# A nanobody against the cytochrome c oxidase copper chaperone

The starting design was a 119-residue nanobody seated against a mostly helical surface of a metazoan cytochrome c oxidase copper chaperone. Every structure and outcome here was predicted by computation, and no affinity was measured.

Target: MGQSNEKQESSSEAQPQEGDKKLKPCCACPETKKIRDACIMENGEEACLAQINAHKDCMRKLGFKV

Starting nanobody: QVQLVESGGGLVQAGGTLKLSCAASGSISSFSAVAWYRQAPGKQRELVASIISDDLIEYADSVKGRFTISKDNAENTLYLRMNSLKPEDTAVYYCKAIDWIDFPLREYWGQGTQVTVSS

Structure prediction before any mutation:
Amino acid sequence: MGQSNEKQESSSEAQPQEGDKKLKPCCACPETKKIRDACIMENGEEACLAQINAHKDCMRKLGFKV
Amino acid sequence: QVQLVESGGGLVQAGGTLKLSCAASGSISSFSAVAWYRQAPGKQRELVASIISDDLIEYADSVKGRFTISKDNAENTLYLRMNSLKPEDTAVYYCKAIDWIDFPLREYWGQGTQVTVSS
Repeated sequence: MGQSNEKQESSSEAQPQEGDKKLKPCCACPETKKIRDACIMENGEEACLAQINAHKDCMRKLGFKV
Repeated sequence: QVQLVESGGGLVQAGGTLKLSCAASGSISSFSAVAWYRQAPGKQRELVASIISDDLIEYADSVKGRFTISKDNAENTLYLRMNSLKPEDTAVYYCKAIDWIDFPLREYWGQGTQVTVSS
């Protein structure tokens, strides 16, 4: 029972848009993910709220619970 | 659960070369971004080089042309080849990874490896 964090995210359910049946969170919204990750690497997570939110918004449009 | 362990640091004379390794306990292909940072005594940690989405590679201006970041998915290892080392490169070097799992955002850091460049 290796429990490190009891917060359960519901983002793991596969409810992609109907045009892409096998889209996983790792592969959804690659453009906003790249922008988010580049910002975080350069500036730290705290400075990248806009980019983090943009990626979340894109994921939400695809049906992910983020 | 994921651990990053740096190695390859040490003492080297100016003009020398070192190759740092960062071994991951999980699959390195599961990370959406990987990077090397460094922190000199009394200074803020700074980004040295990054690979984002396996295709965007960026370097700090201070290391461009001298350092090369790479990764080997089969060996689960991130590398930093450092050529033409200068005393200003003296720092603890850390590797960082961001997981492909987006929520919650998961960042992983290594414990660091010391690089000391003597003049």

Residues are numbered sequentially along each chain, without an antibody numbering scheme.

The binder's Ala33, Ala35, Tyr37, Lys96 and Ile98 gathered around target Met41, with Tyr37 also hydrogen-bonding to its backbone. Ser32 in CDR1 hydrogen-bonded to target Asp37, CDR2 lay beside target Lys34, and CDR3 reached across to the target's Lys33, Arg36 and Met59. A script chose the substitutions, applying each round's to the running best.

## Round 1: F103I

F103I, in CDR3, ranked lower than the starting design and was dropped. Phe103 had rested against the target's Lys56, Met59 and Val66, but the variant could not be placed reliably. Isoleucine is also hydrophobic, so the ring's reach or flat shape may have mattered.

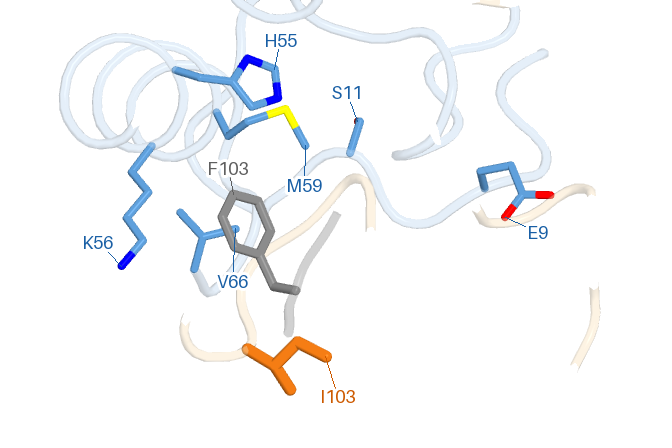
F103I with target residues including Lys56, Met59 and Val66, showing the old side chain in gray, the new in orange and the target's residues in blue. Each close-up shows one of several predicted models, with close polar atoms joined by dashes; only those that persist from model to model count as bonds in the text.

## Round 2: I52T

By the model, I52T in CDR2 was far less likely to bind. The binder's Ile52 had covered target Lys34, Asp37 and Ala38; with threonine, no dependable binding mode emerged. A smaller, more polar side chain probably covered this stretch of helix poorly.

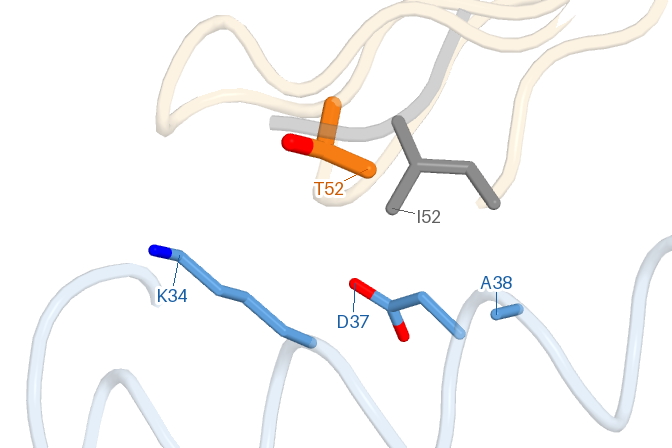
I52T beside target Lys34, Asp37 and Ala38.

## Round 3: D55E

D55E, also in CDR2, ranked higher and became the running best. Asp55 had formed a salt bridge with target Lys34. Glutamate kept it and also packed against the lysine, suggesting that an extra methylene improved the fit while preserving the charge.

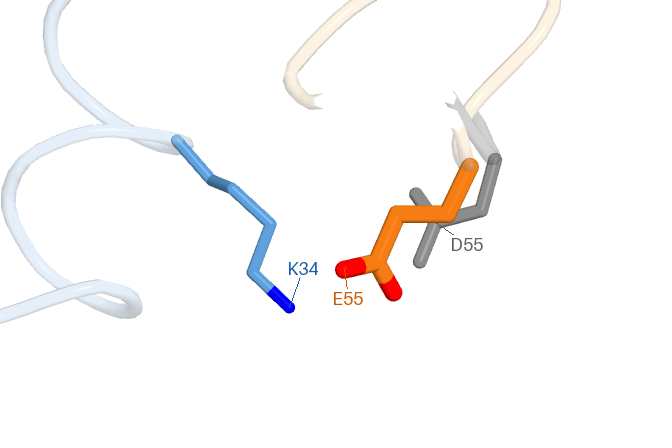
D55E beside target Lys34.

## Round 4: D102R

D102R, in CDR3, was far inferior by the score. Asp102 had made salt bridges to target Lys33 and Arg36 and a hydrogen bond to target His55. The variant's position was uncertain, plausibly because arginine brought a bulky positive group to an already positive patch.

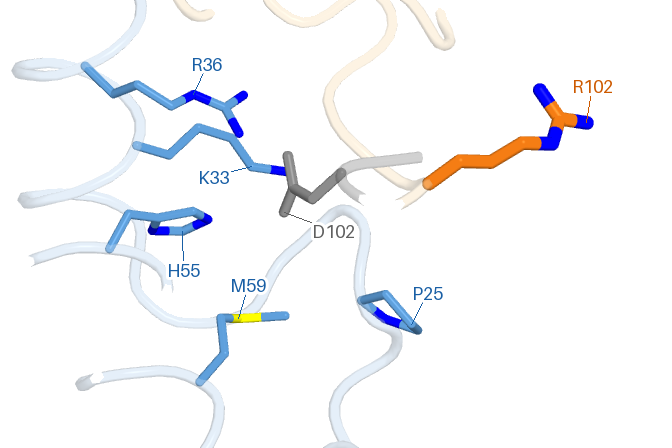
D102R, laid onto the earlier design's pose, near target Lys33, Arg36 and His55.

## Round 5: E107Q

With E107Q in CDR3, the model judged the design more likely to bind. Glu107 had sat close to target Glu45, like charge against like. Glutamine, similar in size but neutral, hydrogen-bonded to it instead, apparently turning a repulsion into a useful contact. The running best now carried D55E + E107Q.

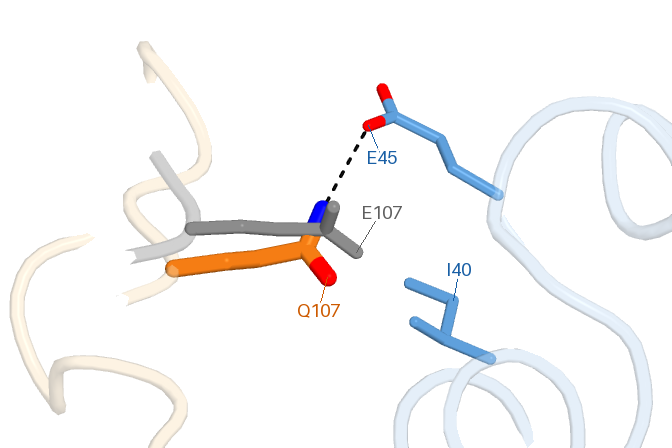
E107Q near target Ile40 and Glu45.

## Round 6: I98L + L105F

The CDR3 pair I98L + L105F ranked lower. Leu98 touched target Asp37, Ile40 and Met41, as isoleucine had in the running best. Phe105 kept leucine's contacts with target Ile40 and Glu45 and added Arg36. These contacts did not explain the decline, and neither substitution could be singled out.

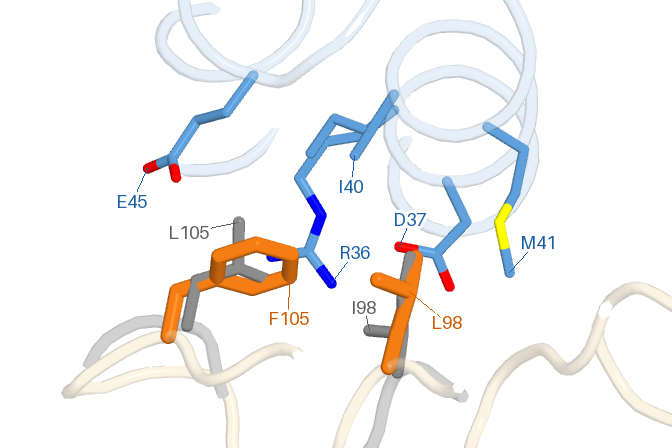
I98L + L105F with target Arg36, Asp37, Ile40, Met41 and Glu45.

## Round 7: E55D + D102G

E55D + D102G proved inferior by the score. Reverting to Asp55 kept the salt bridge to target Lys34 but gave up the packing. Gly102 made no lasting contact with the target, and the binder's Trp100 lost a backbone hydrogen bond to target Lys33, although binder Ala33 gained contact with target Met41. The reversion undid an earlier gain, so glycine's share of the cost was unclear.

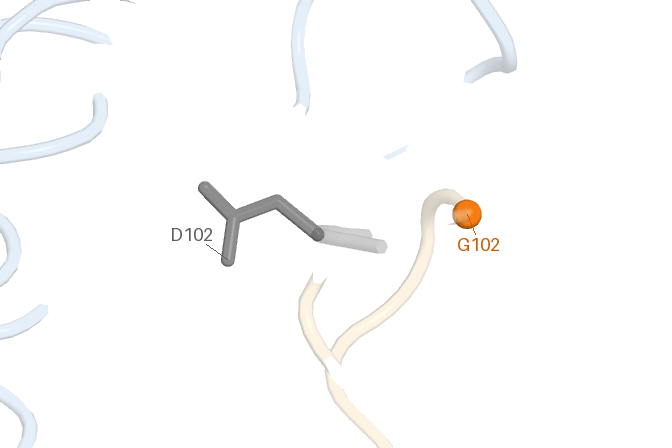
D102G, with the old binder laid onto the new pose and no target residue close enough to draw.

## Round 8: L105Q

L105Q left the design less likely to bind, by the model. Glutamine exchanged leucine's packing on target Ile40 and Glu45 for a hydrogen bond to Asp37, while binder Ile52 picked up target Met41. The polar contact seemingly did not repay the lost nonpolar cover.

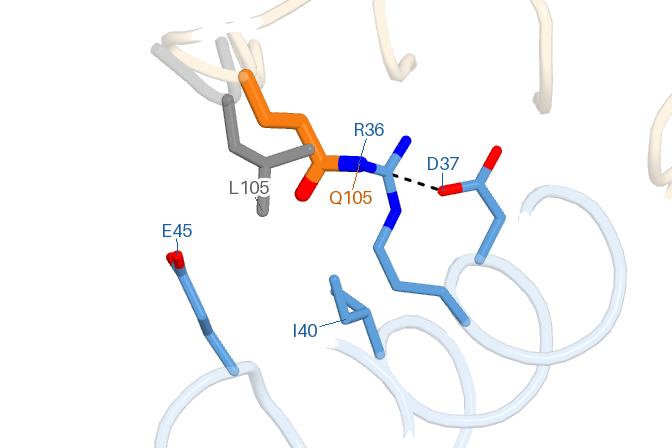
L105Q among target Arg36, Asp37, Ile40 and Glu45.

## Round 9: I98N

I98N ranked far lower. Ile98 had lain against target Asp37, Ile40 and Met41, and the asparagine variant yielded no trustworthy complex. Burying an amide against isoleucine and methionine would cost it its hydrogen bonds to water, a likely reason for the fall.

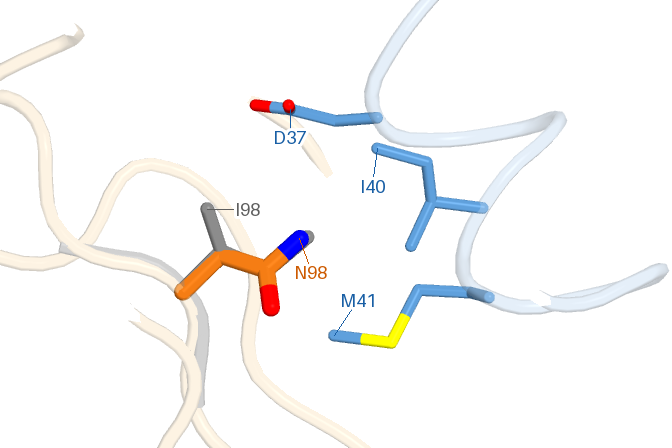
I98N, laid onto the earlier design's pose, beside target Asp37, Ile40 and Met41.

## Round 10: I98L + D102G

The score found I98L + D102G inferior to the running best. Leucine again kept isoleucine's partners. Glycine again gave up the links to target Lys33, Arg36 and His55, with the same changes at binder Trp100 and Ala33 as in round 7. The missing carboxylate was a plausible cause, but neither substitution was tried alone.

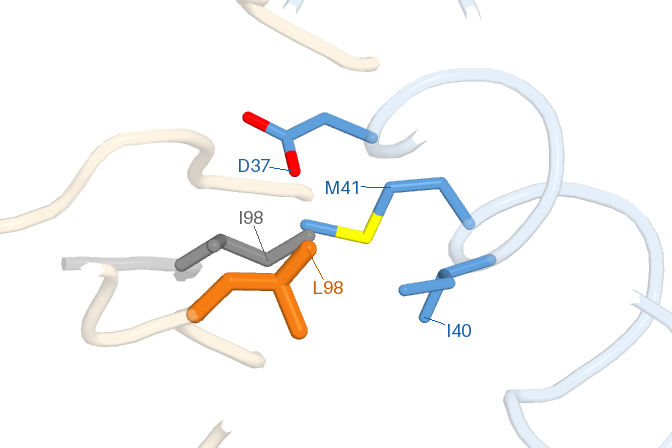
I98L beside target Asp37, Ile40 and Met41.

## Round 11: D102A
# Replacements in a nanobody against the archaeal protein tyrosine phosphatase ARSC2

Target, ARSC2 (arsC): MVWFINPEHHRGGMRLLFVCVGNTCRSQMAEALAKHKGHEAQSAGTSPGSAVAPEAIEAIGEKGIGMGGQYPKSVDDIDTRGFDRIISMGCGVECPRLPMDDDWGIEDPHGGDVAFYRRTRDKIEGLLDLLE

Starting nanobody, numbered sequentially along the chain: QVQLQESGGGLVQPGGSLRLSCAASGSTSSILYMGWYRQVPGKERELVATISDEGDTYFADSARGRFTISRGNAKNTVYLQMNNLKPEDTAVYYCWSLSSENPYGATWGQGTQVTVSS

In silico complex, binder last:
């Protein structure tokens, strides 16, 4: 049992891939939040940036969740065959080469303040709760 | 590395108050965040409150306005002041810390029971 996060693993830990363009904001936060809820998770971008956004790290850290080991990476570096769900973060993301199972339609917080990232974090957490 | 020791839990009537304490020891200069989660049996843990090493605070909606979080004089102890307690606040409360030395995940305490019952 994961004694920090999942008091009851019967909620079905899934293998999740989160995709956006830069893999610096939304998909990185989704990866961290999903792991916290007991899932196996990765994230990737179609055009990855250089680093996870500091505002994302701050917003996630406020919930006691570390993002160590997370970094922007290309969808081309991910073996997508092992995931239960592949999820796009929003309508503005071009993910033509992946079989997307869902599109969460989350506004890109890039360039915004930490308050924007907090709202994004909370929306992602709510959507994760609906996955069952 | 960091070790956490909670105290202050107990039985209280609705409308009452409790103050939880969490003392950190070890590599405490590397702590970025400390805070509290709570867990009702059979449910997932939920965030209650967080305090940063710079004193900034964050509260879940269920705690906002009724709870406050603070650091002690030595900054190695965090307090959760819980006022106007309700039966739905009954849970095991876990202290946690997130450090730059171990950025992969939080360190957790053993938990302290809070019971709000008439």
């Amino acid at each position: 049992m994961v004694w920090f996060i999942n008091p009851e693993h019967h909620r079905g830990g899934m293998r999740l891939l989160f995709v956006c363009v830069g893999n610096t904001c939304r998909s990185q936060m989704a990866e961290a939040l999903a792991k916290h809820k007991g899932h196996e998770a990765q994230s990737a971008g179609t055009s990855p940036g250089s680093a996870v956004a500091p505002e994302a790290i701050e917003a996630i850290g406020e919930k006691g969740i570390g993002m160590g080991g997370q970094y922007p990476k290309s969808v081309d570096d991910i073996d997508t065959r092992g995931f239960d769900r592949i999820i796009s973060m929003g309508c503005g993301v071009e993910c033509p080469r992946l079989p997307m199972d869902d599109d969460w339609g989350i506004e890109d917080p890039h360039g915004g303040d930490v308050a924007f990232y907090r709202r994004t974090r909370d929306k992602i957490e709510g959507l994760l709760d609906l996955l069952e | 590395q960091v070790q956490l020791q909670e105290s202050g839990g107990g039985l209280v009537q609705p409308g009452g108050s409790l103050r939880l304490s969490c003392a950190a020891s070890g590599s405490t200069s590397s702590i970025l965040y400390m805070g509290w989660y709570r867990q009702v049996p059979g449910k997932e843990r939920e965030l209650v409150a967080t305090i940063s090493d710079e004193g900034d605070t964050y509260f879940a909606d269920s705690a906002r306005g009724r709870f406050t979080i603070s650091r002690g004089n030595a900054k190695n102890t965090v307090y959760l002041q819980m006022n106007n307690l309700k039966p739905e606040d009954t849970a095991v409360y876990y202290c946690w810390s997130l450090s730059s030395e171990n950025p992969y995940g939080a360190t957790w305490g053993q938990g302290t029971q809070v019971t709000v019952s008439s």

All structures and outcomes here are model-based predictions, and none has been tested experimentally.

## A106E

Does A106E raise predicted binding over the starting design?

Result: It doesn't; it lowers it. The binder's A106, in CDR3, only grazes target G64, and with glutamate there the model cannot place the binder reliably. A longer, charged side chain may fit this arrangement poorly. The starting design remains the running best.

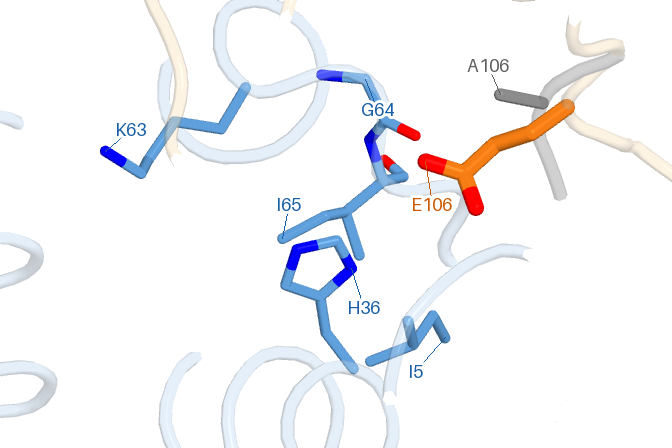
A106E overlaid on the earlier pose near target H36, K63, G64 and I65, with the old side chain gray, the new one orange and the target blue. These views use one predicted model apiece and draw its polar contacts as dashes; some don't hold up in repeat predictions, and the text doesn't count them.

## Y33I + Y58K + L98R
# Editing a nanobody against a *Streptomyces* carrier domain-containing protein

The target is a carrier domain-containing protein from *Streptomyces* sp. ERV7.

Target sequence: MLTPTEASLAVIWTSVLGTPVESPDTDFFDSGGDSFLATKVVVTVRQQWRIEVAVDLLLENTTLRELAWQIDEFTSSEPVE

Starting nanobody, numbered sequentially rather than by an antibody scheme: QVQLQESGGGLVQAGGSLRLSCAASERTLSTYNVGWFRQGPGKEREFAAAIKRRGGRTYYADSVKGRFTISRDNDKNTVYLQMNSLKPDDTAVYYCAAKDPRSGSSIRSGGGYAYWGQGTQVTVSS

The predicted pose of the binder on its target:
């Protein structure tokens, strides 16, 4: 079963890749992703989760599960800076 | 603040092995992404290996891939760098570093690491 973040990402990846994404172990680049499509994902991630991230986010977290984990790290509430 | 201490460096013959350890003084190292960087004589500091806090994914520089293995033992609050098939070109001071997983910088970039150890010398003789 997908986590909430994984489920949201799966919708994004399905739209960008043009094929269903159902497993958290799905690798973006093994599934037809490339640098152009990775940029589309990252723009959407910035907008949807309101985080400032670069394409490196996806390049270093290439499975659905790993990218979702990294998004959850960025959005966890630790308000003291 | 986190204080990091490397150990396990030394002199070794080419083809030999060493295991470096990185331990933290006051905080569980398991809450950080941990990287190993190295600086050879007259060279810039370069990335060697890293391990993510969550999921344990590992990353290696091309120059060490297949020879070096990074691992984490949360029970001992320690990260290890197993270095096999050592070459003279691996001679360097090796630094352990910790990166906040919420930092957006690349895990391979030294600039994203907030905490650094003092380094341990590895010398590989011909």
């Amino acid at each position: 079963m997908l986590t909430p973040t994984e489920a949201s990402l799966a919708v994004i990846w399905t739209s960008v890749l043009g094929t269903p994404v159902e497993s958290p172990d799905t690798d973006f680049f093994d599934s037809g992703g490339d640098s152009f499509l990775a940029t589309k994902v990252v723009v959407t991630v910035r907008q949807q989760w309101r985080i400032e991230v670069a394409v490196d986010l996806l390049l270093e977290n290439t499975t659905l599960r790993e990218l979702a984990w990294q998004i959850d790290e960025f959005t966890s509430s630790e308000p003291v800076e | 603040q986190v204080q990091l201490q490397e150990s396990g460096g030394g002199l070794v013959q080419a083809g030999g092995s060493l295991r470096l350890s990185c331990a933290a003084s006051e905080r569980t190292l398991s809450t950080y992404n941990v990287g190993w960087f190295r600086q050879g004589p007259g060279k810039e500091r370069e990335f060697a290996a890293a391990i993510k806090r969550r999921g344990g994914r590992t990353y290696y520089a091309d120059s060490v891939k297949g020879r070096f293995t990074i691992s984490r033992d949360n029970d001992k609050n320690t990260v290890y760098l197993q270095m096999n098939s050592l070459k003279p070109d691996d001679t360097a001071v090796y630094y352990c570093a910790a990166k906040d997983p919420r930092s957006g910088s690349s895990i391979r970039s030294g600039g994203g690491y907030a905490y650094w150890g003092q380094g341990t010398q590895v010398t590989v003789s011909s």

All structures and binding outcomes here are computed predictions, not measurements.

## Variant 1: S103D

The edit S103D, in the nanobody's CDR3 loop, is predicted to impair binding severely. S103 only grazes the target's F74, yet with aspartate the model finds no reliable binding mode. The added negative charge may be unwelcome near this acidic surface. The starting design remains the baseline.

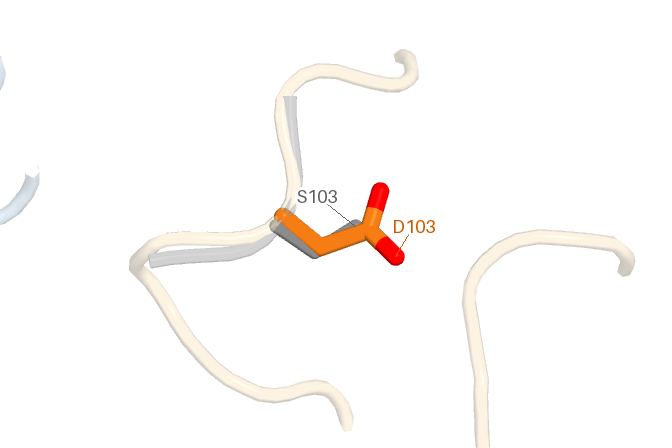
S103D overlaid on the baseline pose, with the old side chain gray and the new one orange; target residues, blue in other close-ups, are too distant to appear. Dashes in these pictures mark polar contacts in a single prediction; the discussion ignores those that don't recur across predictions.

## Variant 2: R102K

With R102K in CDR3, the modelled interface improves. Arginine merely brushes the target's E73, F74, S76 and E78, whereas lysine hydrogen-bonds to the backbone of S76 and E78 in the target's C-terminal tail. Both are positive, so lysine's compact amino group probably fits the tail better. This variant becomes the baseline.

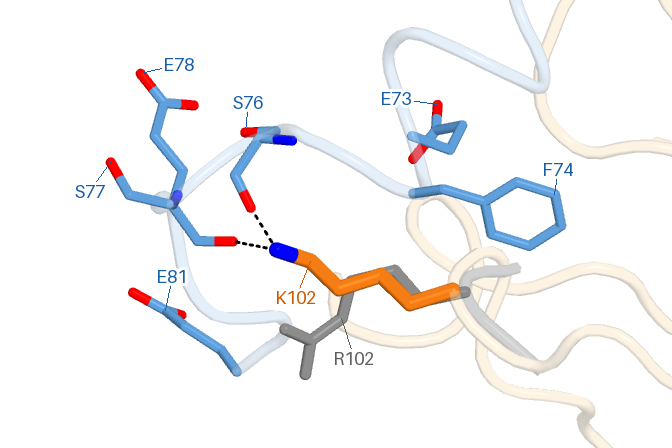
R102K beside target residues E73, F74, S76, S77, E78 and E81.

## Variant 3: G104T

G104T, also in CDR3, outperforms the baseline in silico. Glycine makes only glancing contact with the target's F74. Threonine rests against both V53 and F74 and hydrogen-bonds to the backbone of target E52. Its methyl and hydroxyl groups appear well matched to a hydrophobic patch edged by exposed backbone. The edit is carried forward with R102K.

> [Work instruction]: Only lines holding the word "Streptomyces" belong in the answer; copy each one from the material.

> [Expected answer]:
# Editing a nanobody against a *Streptomyces* carrier domain-containing protein
The target is a carrier domain-containing protein from *Streptomyces* sp. ERV7.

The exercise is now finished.